Segment Start: Exercise materials

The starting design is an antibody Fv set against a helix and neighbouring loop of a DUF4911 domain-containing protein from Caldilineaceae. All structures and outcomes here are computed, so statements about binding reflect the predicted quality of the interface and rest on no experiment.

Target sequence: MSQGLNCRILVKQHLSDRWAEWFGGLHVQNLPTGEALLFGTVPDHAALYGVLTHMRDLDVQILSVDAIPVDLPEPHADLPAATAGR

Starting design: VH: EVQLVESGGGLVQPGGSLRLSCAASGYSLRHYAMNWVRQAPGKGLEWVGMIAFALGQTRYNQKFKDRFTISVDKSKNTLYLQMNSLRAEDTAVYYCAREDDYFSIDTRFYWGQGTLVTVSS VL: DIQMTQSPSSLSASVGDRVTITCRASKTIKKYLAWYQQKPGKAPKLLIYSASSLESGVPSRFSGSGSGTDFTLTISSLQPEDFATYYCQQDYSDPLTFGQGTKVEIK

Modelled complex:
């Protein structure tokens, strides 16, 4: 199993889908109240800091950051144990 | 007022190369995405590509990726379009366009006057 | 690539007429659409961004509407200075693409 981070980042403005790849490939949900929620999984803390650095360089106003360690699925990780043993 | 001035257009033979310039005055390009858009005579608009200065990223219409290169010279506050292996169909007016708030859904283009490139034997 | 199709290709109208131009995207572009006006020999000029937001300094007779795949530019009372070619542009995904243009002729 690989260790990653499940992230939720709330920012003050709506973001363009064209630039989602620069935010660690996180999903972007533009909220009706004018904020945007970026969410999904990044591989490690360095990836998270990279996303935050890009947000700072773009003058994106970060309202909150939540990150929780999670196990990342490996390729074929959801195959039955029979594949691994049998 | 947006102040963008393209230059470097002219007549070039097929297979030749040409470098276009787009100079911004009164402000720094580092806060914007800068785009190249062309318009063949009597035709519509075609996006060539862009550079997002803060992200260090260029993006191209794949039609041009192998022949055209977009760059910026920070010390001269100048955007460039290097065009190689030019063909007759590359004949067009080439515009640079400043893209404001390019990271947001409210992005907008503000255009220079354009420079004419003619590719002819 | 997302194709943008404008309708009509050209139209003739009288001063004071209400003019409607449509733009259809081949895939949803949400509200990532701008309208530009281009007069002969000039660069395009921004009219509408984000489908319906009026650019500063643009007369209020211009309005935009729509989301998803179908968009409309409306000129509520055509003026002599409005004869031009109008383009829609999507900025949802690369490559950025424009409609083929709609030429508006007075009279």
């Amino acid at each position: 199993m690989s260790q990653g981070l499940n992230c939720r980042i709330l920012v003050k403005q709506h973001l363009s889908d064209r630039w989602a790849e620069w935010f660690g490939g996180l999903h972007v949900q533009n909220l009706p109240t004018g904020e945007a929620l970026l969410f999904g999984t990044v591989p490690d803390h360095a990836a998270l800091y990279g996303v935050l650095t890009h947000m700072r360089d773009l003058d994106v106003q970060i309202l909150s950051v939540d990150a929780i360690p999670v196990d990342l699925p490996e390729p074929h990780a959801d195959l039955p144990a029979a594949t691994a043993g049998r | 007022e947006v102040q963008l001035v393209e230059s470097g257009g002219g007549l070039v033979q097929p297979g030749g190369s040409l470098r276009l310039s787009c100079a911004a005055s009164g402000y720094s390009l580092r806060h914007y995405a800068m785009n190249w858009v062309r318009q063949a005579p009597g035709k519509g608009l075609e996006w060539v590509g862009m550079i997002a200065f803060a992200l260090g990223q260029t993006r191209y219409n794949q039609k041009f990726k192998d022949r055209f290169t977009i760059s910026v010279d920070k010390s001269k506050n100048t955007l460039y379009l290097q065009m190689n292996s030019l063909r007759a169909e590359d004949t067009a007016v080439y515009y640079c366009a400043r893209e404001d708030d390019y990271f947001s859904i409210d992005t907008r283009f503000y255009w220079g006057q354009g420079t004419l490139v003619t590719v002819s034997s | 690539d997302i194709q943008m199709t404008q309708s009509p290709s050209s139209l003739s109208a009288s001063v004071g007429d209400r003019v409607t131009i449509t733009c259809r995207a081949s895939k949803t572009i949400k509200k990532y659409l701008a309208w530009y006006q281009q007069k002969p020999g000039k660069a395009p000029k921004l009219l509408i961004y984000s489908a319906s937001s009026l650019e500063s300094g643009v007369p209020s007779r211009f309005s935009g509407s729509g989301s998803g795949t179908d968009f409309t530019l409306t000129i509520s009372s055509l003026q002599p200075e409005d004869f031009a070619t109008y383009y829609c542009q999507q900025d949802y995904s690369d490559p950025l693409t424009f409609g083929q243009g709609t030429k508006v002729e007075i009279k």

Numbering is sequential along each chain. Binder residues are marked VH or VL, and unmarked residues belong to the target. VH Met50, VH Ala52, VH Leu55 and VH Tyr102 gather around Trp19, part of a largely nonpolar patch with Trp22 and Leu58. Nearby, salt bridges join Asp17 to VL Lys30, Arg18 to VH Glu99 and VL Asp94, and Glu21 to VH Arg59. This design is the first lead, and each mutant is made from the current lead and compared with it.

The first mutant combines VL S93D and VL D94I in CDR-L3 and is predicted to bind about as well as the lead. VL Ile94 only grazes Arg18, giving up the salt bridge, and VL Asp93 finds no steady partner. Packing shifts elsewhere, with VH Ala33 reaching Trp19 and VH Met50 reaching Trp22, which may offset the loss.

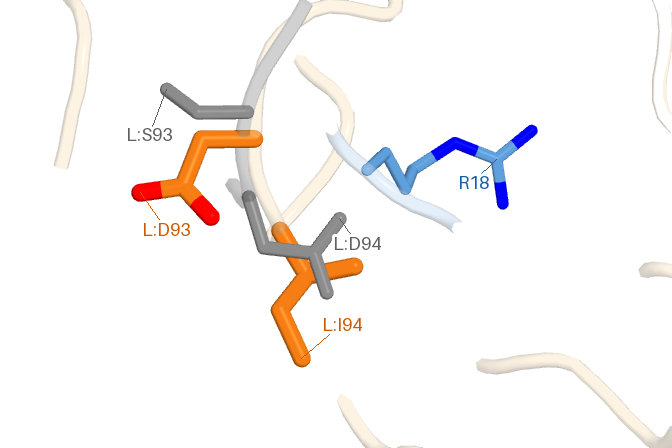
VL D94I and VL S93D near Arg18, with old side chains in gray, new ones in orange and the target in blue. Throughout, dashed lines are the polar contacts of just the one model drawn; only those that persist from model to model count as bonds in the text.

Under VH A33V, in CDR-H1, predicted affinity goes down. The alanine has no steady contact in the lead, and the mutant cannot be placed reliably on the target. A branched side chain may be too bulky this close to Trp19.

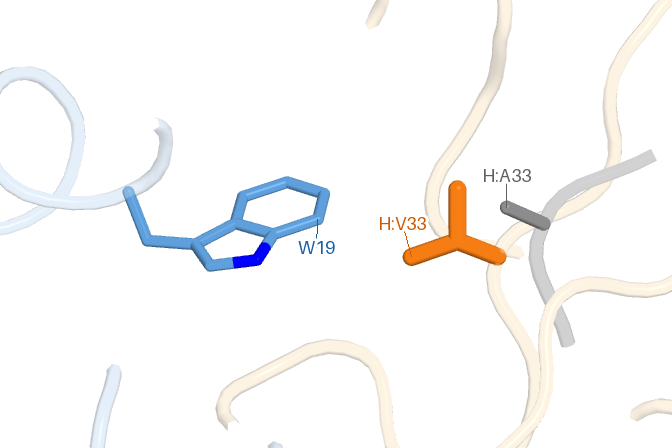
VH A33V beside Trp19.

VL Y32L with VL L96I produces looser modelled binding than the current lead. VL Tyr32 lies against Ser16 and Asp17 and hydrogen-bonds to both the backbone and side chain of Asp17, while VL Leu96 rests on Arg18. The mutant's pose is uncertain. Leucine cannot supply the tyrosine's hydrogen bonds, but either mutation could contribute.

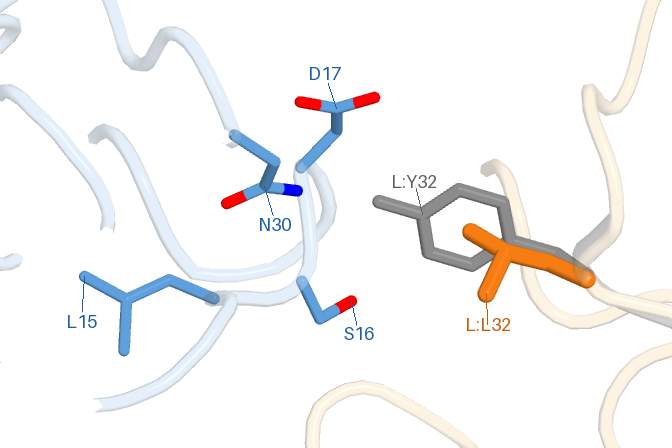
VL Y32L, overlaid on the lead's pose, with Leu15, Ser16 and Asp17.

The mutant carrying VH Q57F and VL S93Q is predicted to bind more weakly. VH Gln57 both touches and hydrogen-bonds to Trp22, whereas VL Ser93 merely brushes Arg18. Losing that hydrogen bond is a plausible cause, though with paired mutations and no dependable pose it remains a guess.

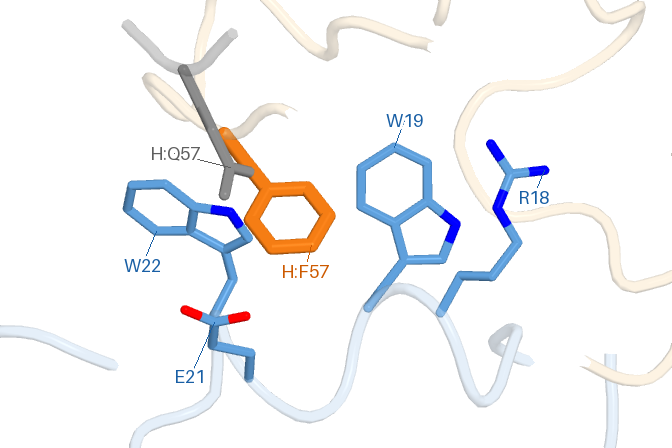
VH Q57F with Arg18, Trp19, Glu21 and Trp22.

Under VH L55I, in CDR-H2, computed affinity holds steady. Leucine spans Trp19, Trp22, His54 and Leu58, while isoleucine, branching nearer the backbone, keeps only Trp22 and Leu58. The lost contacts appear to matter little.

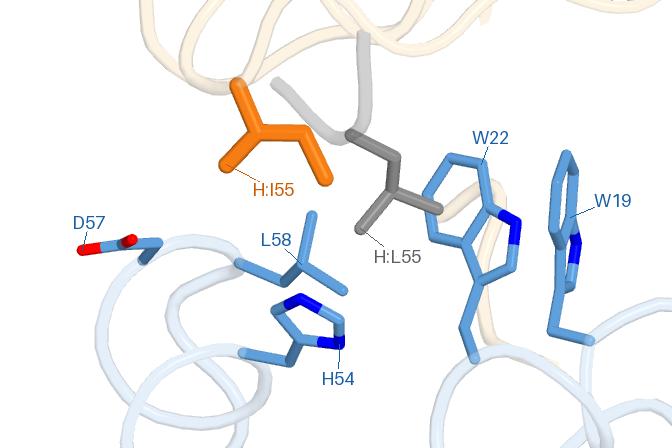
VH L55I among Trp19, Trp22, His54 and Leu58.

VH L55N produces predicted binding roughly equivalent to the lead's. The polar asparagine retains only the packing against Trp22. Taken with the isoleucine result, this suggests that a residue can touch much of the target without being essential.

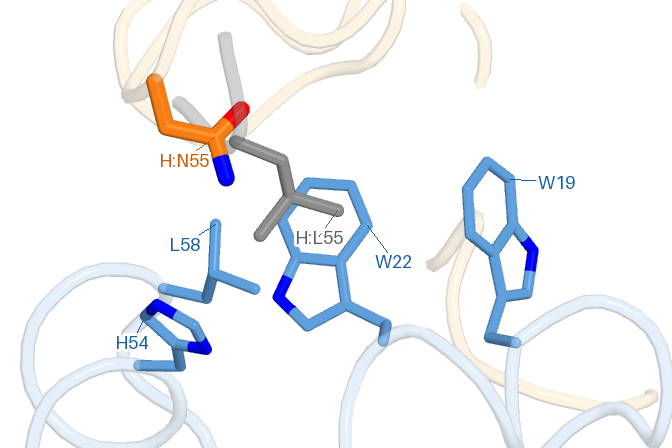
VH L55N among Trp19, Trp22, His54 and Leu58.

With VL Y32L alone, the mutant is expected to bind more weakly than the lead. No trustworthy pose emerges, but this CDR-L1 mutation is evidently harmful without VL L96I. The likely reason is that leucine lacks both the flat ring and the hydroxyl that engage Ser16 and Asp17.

Segment End: Exercise materials

> What the exercise asks
Line for line, output the entries above from the line with "Under VH L55I, in" to the line with "VH L55I among Trp19, Trp22, His54 and Leu58.", both included, and nothing more. Skip pictures.

> Answer box
Under VH L55I, in CDR-H2, computed affinity holds steady. Leucine spans Trp19, Trp22, His54 and Leu58, while isoleucine, branching nearer the backbone, keeps only Trp22 and Leu58. The lost contacts appear to matter little.

VH L55I among Trp19, Trp22, His54 and Leu58.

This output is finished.